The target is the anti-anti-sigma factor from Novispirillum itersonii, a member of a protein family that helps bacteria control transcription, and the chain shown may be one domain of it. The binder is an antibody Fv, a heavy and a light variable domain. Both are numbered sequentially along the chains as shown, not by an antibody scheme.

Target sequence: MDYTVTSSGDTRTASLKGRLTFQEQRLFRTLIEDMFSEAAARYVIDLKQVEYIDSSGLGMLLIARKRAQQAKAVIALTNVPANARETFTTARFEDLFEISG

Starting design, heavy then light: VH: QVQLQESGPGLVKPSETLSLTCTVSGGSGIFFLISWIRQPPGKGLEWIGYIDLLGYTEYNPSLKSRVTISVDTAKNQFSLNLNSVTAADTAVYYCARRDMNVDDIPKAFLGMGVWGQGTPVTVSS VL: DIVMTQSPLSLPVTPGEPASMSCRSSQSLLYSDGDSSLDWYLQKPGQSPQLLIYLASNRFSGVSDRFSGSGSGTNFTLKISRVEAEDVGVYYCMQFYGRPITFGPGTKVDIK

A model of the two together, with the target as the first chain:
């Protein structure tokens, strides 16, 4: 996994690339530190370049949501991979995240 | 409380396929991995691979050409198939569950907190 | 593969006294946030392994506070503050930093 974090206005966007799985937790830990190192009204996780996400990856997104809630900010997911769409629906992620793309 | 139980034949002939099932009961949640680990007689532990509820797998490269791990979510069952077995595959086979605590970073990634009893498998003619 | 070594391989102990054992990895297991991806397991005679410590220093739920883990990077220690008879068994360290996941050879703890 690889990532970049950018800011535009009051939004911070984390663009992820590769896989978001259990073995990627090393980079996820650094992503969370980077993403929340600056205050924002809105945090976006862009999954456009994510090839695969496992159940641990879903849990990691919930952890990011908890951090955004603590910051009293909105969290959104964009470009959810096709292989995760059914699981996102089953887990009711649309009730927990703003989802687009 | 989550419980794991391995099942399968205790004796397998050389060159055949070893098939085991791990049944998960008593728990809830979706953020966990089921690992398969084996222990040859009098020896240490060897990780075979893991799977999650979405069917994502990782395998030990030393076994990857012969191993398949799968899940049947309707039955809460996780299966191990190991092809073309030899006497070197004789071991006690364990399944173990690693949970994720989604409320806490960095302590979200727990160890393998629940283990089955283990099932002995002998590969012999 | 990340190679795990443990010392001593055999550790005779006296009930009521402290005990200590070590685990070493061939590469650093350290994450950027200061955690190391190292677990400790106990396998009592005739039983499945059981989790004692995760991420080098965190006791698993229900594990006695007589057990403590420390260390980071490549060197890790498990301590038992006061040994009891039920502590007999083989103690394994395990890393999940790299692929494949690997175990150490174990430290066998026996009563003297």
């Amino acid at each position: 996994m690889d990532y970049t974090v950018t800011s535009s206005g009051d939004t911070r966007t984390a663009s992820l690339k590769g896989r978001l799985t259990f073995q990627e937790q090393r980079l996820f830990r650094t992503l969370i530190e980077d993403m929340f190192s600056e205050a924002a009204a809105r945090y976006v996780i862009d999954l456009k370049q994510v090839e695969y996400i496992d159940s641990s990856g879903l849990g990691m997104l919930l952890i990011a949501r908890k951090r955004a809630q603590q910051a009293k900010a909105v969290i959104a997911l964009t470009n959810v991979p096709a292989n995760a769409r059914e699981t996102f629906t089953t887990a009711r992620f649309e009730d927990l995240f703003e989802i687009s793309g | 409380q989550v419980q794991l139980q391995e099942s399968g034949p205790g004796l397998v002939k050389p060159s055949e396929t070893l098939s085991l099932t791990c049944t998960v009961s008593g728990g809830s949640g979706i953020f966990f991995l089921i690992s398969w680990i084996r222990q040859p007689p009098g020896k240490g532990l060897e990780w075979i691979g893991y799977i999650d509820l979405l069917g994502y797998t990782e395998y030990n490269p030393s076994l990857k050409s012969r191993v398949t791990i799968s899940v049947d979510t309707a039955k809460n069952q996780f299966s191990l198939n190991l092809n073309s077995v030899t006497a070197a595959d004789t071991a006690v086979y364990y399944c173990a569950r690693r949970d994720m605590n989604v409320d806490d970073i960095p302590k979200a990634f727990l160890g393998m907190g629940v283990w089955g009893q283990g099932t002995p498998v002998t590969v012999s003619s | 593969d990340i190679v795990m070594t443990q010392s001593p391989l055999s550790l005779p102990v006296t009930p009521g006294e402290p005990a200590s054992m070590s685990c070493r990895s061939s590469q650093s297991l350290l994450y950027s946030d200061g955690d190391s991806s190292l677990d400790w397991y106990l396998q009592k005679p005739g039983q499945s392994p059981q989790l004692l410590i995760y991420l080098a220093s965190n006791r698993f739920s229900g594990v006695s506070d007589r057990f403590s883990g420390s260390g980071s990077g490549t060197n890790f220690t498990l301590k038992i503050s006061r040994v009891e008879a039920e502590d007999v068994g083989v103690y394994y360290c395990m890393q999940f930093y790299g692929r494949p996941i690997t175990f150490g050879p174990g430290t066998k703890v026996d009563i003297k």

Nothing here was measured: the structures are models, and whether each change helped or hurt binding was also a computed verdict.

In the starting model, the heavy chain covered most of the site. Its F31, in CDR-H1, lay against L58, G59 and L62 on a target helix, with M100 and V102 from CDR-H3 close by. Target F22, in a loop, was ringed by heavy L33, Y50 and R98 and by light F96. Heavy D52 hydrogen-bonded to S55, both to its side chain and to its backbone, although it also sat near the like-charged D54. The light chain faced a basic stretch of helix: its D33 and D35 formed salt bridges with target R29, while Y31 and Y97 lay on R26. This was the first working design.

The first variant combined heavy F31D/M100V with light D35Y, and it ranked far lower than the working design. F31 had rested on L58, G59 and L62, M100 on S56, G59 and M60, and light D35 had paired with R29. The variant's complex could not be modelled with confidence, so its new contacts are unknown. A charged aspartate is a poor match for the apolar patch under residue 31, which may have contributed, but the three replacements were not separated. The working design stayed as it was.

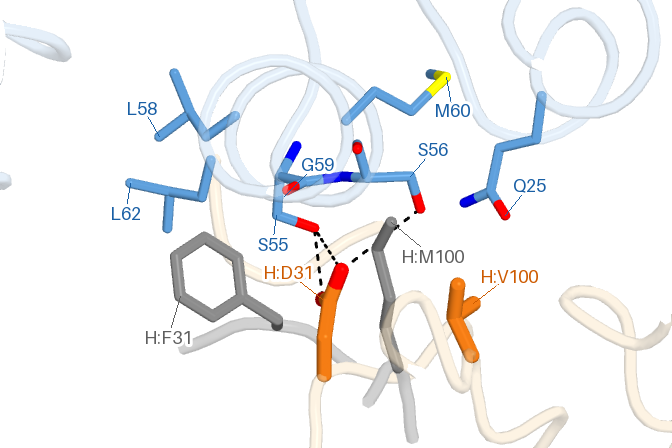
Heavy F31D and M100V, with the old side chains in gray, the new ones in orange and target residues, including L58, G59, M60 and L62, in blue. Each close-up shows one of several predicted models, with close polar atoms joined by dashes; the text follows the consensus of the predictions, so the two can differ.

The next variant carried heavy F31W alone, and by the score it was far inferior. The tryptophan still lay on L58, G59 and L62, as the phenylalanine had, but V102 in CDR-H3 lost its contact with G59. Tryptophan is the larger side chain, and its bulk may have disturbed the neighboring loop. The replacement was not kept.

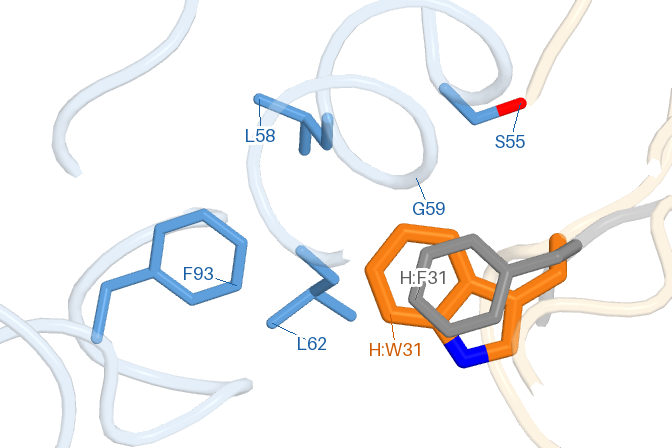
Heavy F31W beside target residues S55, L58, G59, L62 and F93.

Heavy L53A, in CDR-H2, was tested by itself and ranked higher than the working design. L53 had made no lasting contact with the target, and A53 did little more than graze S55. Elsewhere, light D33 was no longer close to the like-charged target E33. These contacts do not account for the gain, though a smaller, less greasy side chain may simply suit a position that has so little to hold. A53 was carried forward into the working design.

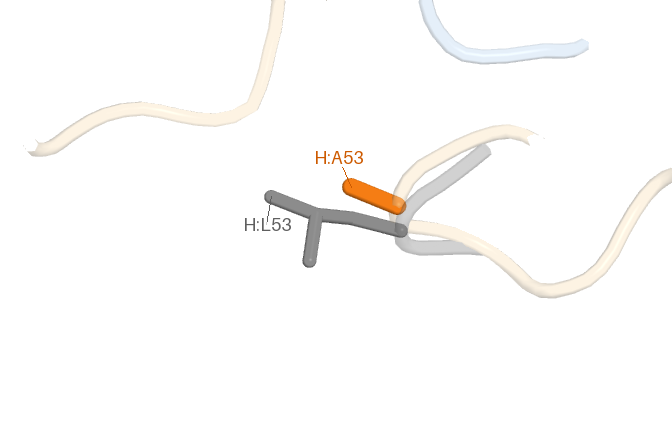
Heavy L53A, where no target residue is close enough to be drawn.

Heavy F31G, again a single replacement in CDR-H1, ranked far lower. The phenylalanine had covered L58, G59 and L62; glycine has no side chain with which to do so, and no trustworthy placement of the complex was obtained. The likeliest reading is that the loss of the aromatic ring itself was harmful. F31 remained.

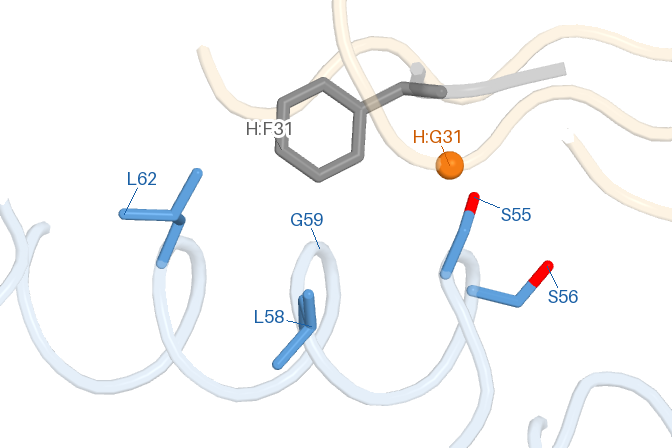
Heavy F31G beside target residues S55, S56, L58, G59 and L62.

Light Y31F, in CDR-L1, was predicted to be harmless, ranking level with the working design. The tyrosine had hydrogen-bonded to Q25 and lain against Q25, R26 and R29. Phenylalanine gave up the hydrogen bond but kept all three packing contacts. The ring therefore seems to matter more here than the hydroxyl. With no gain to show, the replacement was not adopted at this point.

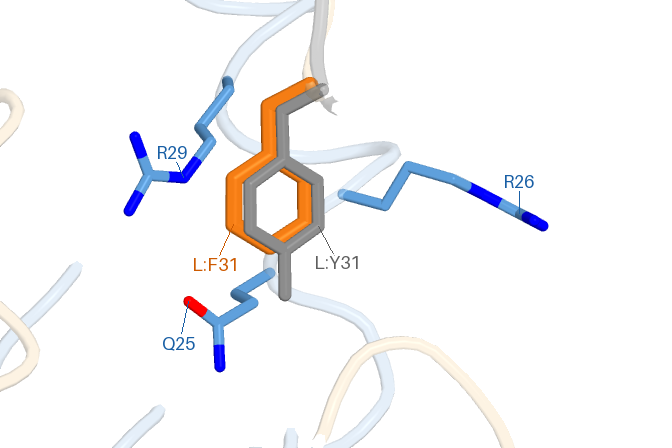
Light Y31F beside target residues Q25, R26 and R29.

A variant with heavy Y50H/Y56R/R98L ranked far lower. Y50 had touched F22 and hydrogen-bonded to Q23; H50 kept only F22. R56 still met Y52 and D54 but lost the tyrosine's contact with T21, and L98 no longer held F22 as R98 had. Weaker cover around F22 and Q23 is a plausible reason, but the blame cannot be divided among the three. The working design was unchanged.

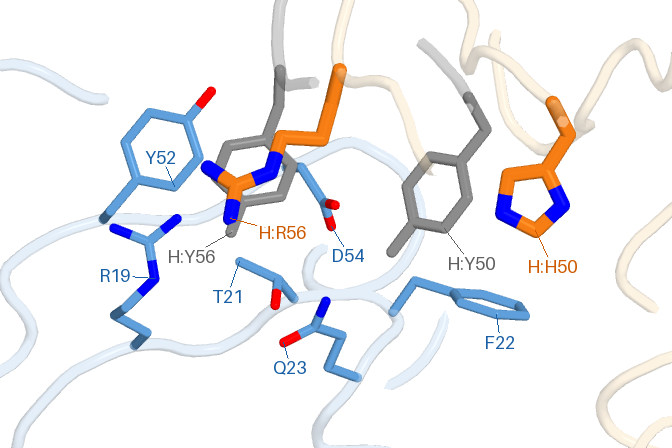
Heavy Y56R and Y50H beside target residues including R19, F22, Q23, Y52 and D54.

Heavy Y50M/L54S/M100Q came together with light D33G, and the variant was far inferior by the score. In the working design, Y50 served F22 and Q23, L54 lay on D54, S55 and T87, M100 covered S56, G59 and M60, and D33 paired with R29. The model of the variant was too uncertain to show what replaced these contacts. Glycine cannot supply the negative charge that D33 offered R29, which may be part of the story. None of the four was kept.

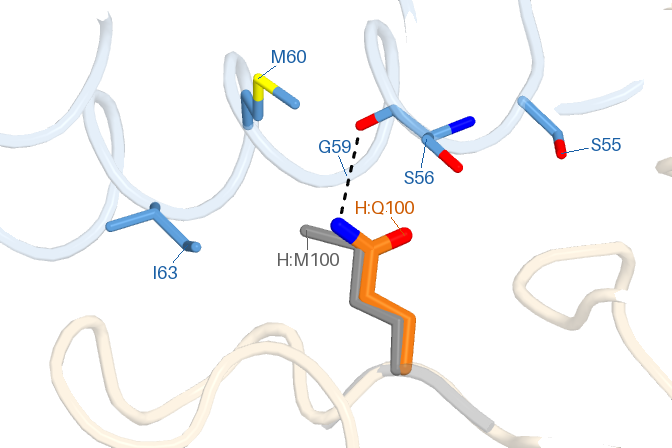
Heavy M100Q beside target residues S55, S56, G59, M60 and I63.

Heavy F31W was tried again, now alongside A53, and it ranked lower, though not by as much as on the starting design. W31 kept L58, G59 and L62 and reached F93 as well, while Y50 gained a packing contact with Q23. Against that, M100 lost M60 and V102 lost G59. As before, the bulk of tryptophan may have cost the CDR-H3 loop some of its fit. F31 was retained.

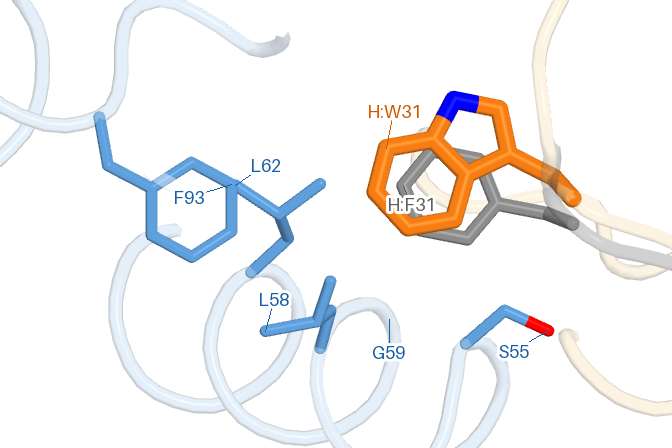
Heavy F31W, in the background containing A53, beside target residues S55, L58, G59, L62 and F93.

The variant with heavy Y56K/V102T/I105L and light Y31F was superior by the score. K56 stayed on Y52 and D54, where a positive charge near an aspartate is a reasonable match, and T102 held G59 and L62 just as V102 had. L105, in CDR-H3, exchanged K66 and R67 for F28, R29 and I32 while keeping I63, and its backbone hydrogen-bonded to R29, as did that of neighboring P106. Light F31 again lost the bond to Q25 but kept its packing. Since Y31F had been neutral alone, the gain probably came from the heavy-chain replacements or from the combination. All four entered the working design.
------------------------------
From the data above, show each line that contains "near".

◆ **Solved exercise**:
In the starting model, the heavy chain covered most of the site. Its F31, in CDR-H1, lay against L58, G59 and L62 on a target helix, with M100 and V102 from CDR-H3 close by. Target F22, in a loop, was ringed by heavy L33, Y50 and R98 and by light F96. Heavy D52 hydrogen-bonded to S55, both to its side chain and to its backbone, although it also sat near the like-charged D54. The light chain faced a basic stretch of helix: its D33 and D35 formed salt bridges with target R29, while Y31 and Y97 lay on R26. This was the first working design.
The variant with heavy Y56K/V102T/I105L and light Y31F was superior by the score. K56 stayed on Y52 and D54, where a positive charge near an aspartate is a reasonable match, and T102 held G59 and L62 just as V102 had. L105, in CDR-H3, exchanged K66 and R67 for F28, R29 and I32 while keeping I63, and its backbone hydrogen-bonded to R29, as did that of neighboring P106. Light F31 again lost the bond to Q25 but kept its packing. Since Y31F had been neutral alone, the gain probably came from the heavy-chain replacements or from the combination. All four entered the working design.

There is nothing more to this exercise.